— Try it —
Span requested from the data below: the line with "User: If we" through the line with "Glu56Tyr/Asp60Trp near target", both included. Give only these lines again, exactly, and leave every picture out.

[Saved entries]
········
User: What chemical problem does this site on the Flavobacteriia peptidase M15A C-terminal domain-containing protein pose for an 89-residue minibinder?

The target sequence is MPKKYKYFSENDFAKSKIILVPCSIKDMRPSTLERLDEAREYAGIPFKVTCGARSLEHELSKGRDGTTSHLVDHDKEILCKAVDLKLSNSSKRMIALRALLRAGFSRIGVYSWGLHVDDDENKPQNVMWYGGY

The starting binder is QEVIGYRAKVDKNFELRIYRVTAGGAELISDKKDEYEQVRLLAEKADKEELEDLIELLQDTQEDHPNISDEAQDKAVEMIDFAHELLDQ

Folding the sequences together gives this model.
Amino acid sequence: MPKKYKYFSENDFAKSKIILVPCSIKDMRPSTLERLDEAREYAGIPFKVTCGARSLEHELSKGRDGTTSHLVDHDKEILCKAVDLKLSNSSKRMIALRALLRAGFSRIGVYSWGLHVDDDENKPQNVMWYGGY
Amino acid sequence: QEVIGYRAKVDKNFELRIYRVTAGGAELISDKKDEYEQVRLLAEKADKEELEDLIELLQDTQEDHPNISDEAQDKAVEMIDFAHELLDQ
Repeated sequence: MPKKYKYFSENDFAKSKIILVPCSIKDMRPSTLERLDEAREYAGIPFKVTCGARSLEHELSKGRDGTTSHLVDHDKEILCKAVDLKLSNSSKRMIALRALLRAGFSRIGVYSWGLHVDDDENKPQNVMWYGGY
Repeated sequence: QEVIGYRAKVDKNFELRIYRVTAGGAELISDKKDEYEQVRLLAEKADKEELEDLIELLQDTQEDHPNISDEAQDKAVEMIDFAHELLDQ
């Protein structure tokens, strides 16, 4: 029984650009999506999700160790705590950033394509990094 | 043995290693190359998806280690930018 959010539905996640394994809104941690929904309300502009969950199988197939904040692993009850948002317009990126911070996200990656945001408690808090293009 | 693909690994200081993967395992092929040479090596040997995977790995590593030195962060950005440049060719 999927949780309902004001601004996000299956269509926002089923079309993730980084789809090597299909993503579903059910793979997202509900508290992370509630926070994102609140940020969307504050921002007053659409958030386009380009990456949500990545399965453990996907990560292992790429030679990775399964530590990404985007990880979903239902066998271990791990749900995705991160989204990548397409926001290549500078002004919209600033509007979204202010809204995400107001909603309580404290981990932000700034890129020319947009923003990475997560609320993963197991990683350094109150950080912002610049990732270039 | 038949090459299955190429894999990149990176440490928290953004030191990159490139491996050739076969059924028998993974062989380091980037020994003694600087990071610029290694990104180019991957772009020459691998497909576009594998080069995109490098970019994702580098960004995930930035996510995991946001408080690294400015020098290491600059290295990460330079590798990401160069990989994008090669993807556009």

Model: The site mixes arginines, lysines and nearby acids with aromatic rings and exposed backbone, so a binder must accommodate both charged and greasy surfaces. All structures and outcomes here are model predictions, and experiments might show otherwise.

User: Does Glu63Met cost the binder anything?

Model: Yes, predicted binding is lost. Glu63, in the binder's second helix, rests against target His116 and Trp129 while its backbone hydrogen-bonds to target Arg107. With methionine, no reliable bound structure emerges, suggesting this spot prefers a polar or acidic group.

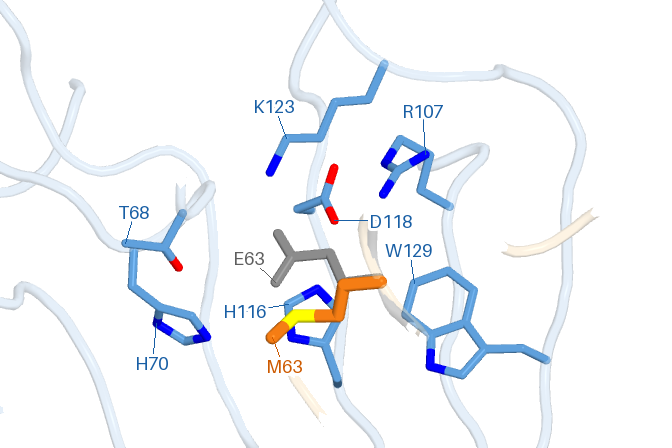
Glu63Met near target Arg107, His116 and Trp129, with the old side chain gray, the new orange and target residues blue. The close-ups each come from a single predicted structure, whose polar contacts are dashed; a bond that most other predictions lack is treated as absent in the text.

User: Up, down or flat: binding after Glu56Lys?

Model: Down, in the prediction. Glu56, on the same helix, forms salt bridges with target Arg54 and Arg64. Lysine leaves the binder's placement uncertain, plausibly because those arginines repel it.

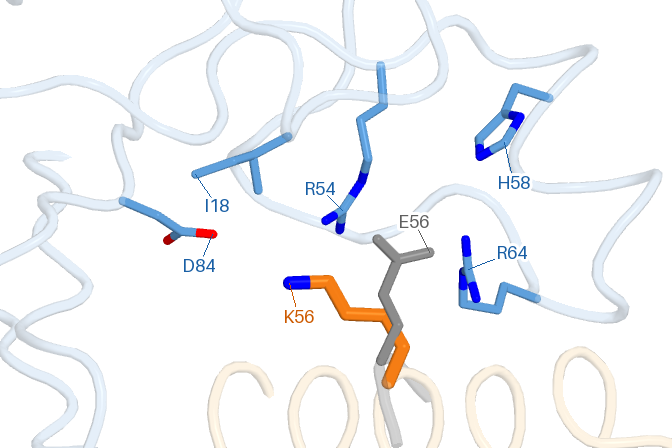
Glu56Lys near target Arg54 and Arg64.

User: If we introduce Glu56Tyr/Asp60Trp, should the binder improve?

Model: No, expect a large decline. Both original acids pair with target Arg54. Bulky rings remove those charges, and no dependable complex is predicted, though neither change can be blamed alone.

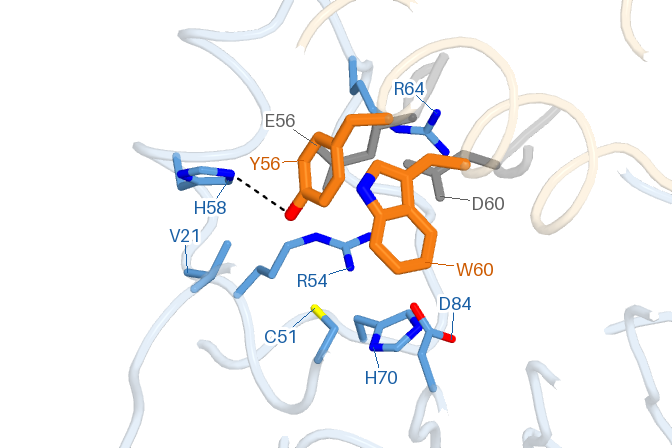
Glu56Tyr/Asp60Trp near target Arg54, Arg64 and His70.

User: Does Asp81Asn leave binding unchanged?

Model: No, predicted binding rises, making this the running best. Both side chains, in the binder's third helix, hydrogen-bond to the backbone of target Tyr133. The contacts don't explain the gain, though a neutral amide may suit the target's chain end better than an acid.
········
— Solution for this task —
User: If we introduce Glu56Tyr/Asp60Trp, should the binder improve?

Model: No, expect a large decline. Both original acids pair with target Arg54. Bulky rings remove those charges, and no dependable complex is predicted, though neither change can be blamed alone.

Glu56Tyr/Asp60Trp near target Arg54, Arg64 and His70.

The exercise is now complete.